◆ PROBLEM DESCRIPTION ◆
For each line below that contains the word "along", return that line.

◆ RECORDS SUPPLIED ◆
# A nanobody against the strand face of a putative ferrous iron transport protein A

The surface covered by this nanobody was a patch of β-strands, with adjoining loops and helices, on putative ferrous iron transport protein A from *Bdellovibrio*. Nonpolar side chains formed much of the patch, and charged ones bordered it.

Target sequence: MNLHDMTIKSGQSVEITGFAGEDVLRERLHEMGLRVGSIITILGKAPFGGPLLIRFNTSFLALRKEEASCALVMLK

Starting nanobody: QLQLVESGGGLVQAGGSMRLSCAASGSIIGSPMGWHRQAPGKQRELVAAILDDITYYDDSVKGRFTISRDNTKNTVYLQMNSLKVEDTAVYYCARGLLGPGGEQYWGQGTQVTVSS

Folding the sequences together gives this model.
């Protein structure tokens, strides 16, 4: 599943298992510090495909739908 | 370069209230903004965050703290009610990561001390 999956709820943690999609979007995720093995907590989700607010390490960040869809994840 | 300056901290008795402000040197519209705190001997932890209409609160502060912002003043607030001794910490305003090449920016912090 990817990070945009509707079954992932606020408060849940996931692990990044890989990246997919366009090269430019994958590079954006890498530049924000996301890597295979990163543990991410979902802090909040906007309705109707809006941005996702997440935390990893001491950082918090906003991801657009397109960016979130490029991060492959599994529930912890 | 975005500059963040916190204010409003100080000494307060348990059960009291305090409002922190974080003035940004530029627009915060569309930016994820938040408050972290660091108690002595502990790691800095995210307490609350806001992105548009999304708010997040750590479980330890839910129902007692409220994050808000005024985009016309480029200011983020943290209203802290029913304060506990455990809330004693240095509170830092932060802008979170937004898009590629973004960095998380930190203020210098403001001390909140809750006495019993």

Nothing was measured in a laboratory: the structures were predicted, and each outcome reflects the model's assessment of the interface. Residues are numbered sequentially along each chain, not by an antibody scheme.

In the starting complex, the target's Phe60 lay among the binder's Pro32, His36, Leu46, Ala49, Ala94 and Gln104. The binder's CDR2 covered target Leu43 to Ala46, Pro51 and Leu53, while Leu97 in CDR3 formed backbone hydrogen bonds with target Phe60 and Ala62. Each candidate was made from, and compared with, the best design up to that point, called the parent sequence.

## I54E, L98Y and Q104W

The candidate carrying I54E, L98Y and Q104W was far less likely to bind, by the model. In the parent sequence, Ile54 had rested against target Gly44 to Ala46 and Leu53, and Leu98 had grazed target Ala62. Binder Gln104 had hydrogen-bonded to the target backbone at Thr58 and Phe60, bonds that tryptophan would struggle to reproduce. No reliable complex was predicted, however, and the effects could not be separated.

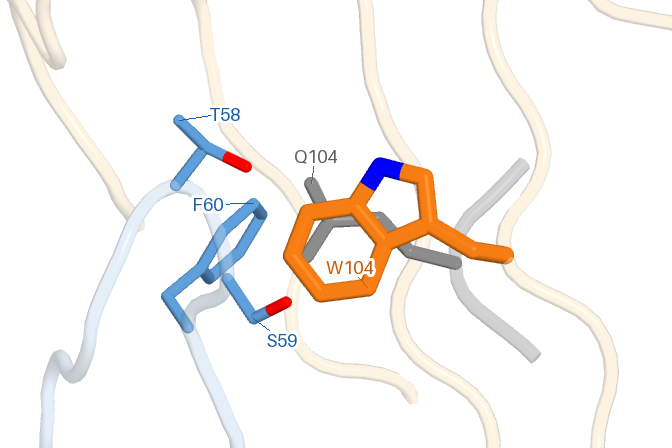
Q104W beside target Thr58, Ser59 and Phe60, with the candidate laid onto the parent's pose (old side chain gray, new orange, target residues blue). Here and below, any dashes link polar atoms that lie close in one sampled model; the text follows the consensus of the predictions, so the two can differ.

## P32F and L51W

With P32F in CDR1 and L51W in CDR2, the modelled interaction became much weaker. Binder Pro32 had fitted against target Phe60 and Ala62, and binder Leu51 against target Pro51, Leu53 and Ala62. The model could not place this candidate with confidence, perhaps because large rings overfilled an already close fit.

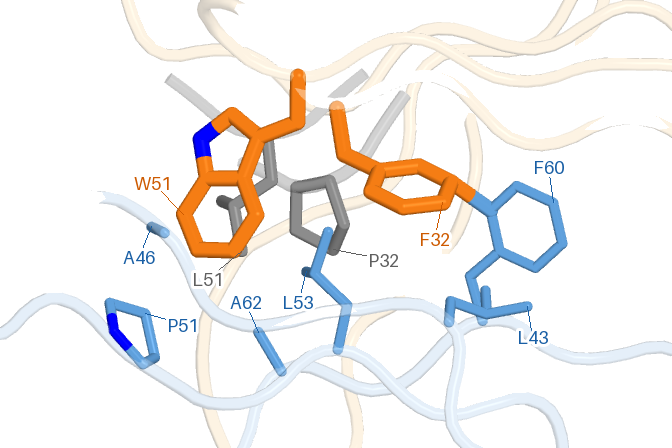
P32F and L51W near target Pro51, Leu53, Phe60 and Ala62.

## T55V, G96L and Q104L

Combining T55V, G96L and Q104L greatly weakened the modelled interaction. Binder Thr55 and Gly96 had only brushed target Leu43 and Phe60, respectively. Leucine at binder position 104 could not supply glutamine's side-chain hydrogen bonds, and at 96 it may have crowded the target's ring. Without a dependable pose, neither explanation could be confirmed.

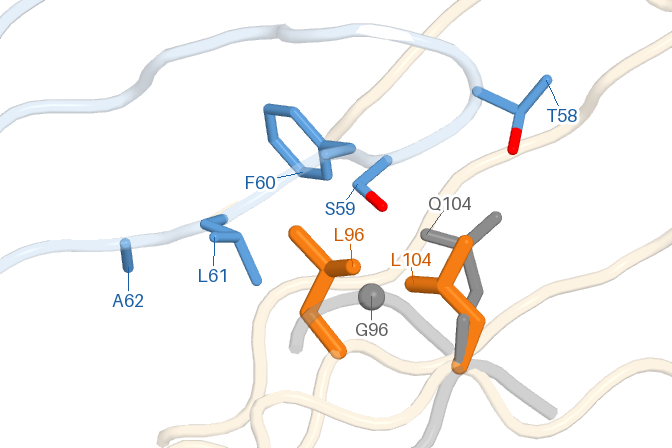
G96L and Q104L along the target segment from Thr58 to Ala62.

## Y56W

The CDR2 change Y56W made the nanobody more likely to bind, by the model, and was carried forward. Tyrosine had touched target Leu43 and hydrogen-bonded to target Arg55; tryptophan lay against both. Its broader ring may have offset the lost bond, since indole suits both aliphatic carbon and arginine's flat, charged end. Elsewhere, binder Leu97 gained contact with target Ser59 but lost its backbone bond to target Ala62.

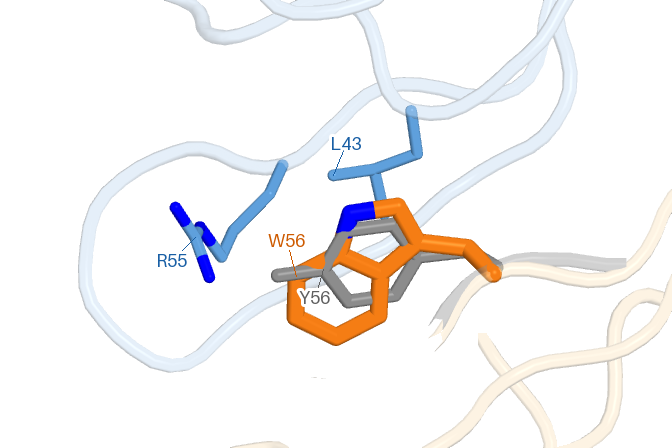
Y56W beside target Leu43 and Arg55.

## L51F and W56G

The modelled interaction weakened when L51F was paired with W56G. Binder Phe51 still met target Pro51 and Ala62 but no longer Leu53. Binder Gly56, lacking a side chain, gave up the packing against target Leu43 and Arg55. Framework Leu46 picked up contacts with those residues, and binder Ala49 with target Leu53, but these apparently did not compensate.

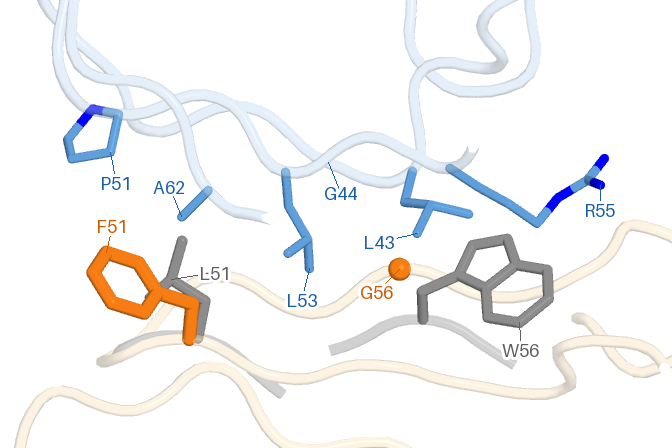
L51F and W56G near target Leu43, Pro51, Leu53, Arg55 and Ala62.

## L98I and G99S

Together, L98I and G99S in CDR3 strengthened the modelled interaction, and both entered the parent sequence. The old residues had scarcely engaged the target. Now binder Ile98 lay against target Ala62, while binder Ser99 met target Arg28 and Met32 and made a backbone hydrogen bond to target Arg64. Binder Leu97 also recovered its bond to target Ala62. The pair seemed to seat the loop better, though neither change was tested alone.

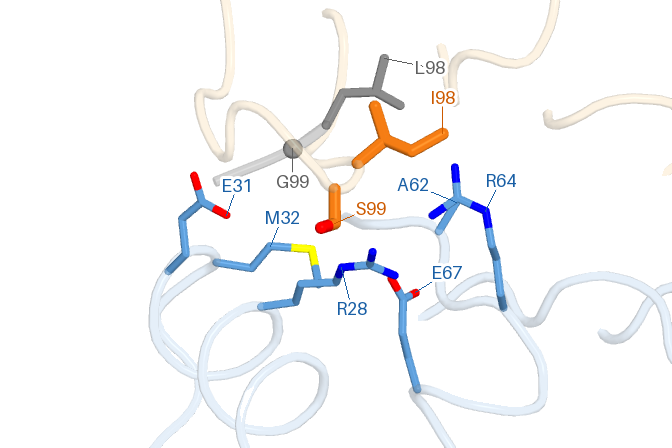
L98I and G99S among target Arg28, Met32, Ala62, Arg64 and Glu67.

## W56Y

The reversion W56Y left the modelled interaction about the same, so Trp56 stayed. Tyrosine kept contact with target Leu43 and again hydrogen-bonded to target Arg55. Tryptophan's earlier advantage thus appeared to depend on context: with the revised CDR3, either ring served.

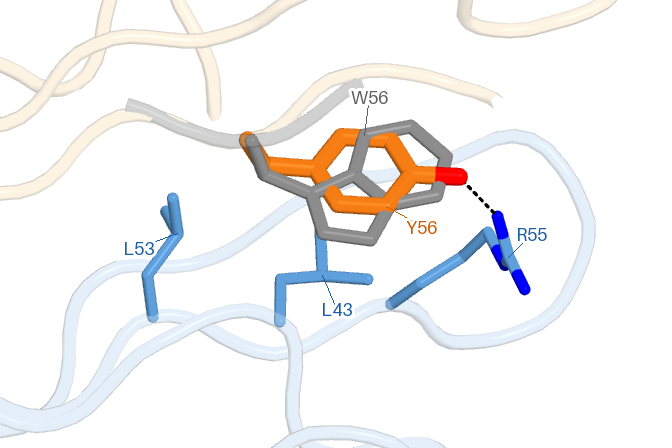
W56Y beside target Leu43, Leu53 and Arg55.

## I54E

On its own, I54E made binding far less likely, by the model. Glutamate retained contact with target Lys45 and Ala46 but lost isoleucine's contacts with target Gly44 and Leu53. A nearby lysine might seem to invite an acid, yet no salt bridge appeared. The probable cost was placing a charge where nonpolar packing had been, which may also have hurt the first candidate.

◆ SOLUTION BELOW ◆
Nothing was measured in a laboratory: the structures were predicted, and each outcome reflects the model's assessment of the interface. Residues are numbered sequentially along each chain, not by an antibody scheme.
G96L and Q104L along the target segment from Thr58 to Ala62.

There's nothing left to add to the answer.